I mentioned in June that I’d gotten an award from the White House. Now they’re promoting it on their website. On the “Champions of Change” site—that’s the award that I got—they’re featuring the sixteen of us who received awards on that occasion, all in the realm of open data technology. I was in awfully good company, rather outclassed by most of the other folks, all of whom you can read about on that site. The link to information about me currently goes to Omar Epps’ entry (a mistake that, I assure you, is not often made), but my entry is linked to from elsewhere, luckily. There’s even a brief video interview with me, which I find excruciating to watch, but one can do so. (Something about being interviewed on video makes me think that I should probably blink a lot. Somewhere in my reptile brain, something is saying “you should blink a lot—it’ll make you look smart!” Instead, it makes me look simultaneously flirtatious and convulsive.)
Perhaps my favorite bit is being mentioned in a blog entry today by US CTO Aneesh Chopra, along with two other folks from my award group:
Waldo Jaquith used his free time to facilitate a more open government. Despite long hours at his day job, Waldo found the time to launch Richmond Sunlight, a volunteer-run site that keeps track of the Virginia legislature, including manually uploading hundreds of hours of CSPAN-inspired video of floor speeches, tagging relevant information on bills and committee votes, and inviting the public to comment on any particular legislation. He solicits feedback, introduces new products and services, and encourages others to participate. In short, he embodies the spirit that drives the Internet economy – “rough consensus, running code.”
Leigh, Waldo and David are part of a growing network of open innovators tapping into (or contributing to) government data that is both “human-friendly” (you can find what you need), and “computer-friendly” so that entrepreneurs can develop applications that both solve big problems and create jobs in an increasingly competitive economy. I’m confident this growing band of app-developing brothers and sisters will help us invent our way to a clean energy economy, achieve a “quantum leap” in learning outcomes, and strengthen America’s manufacturing sector. To support them, I’ve directed technology and innovation leaders across the federal government to learn from these best practices and scale what works.
I can feel all of this receding into memory, given the title of The Story about the Time I Went to the White House and Won an Award to be hauled out and recited at dinner parties, making my wife roll her eyes as the years go by. It was fun.
I’ve been spreading the word amongst the old clan as well, since we knew you when. I’m so proud of you! I promise to remain a cheerleader about this one, you done GOOD, homeboy. Onward and upward.

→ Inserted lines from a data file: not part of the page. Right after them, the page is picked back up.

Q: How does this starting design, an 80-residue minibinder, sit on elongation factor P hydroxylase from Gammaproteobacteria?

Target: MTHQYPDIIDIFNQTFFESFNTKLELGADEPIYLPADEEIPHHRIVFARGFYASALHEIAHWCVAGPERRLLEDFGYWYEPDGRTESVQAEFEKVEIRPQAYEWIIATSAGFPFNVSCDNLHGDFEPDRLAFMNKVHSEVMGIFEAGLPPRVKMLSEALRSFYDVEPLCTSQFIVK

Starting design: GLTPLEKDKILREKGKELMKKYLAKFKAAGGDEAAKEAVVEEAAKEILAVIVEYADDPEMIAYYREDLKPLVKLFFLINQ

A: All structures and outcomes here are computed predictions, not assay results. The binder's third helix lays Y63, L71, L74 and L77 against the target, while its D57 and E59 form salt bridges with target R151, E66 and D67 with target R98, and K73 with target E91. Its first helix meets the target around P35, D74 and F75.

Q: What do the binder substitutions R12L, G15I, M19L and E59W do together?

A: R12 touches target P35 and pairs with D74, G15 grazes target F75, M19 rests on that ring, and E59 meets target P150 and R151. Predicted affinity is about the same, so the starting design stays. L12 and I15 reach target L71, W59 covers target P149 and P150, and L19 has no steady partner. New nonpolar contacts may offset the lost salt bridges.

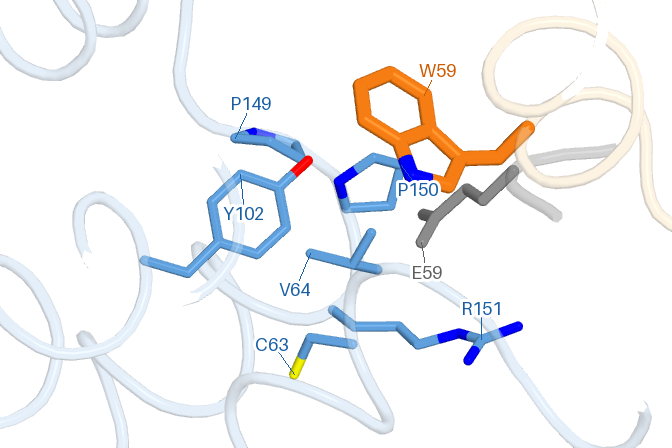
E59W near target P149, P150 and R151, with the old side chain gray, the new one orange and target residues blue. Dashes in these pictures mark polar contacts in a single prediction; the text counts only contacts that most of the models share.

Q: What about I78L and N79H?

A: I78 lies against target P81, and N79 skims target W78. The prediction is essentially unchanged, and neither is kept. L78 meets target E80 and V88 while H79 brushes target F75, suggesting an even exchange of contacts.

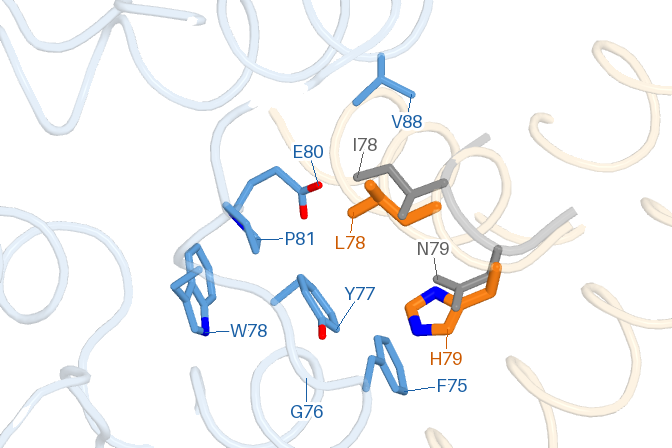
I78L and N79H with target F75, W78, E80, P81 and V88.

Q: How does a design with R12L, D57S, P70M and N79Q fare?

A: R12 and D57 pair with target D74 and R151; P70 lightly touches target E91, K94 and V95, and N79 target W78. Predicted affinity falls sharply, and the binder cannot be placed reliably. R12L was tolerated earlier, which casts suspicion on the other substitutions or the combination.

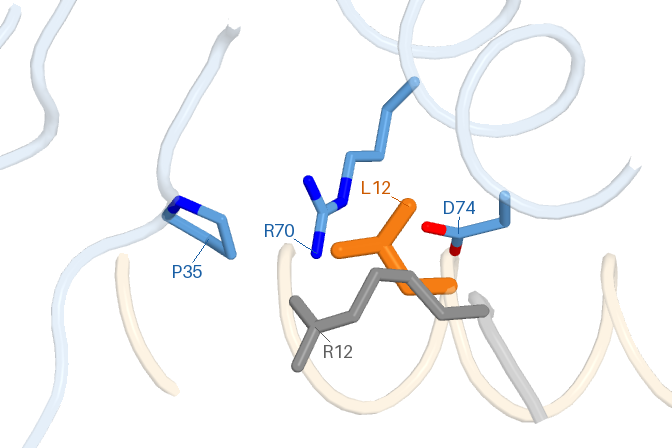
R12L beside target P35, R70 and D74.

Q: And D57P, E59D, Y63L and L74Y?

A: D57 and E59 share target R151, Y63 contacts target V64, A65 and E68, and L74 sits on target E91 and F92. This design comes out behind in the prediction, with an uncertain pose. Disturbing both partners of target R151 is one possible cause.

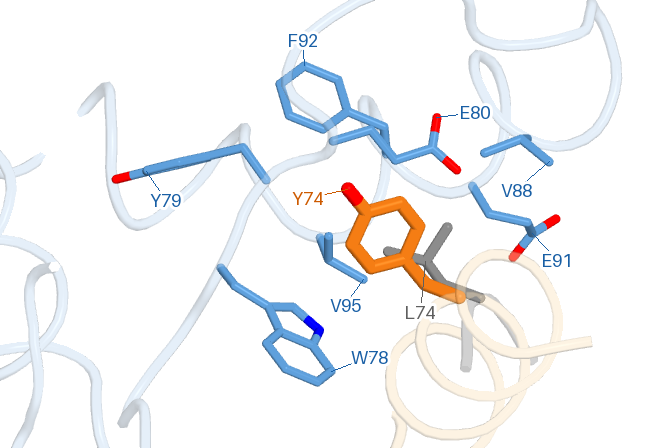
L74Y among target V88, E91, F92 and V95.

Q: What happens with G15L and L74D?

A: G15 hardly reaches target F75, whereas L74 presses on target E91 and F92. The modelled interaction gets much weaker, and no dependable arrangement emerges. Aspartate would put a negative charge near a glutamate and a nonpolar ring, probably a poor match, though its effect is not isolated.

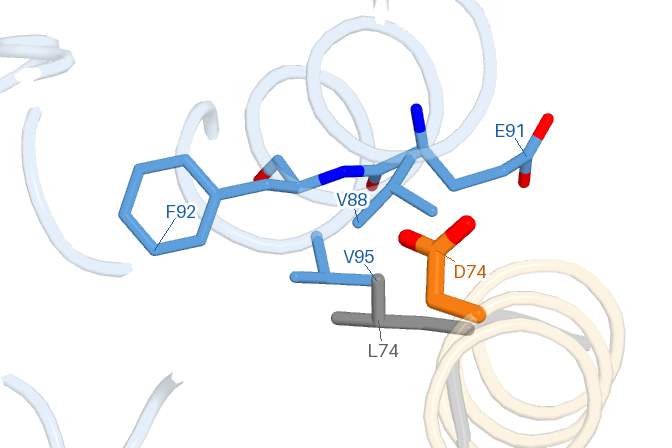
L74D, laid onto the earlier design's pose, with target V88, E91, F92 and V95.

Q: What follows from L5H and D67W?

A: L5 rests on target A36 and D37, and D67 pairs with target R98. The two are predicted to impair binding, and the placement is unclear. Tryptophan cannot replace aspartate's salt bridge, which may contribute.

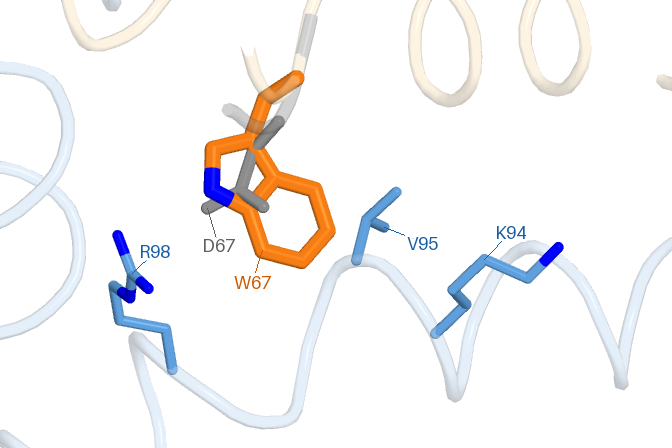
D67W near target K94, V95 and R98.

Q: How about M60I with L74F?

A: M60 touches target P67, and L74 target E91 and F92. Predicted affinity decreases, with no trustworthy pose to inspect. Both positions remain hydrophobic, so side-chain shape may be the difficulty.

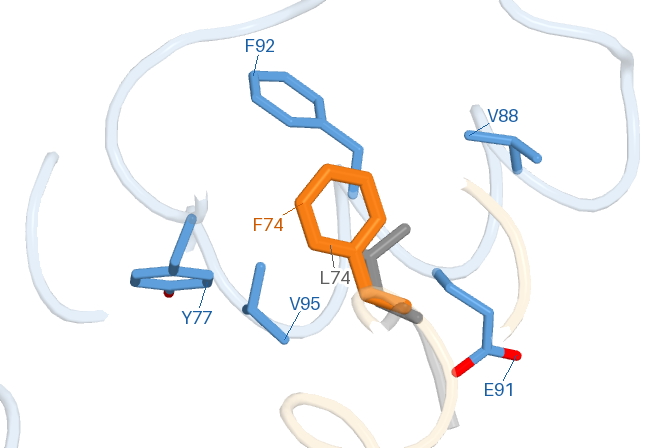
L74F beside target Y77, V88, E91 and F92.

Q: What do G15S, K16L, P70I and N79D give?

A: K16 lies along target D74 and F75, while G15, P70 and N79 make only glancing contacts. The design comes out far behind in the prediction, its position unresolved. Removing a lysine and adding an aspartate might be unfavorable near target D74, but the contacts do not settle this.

Hooray! What wonderful news, Waldo!
The video is NOT excruciating at all. It did make me think about how hard it would be for me to follow legislation related to higher ed in another state. You have spoiled us with Richmond Sunlight!
When I saw the headline, I thought maybe you were the guy who jumped the fence yesterday…. ;-)
I hear your excellent work in raising chickens is up for recognition by the Department of Agriculture ;)
I’m one of those “technology and innovation leaders across the federal government” who Mr. Kundra directed “to learn from these best practices and scale what works.” Really, he did – to my face – and with a deadline. Now, I’ve been doing IT for more than 20 years. I’ve done it in small companies, in Fortune 100 companies, and now for Uncle Sam. I know good tech when I see it and love being part of creating it. Heck, I even read this blog.
But his “direction” came with no resources, no relief from the mind-numbing bureaucracy that employs both of us, no authority with my bosses, and no chance of going anywhere. And that’s really frustrating. Innovation that can survive antiquated infrastructure, inadequate bandwidth, draconian infosec requirements, ADA compliance, labor union approval, and underpaid and entrenched employees — now *that* would be cool.
I’m sure that’d be frustrating! In my experience with state government, there are lots of bright, capable people working in the larger field of IT, people with visions for open government technology that are a whole lot more ambitious than anything I have in mind. But, as you say, there are often systemic problems that reinforce the notion that these things just aren’t going to happen. Grand proposals have to be followed up with the real work of the systemic change that can make them happen.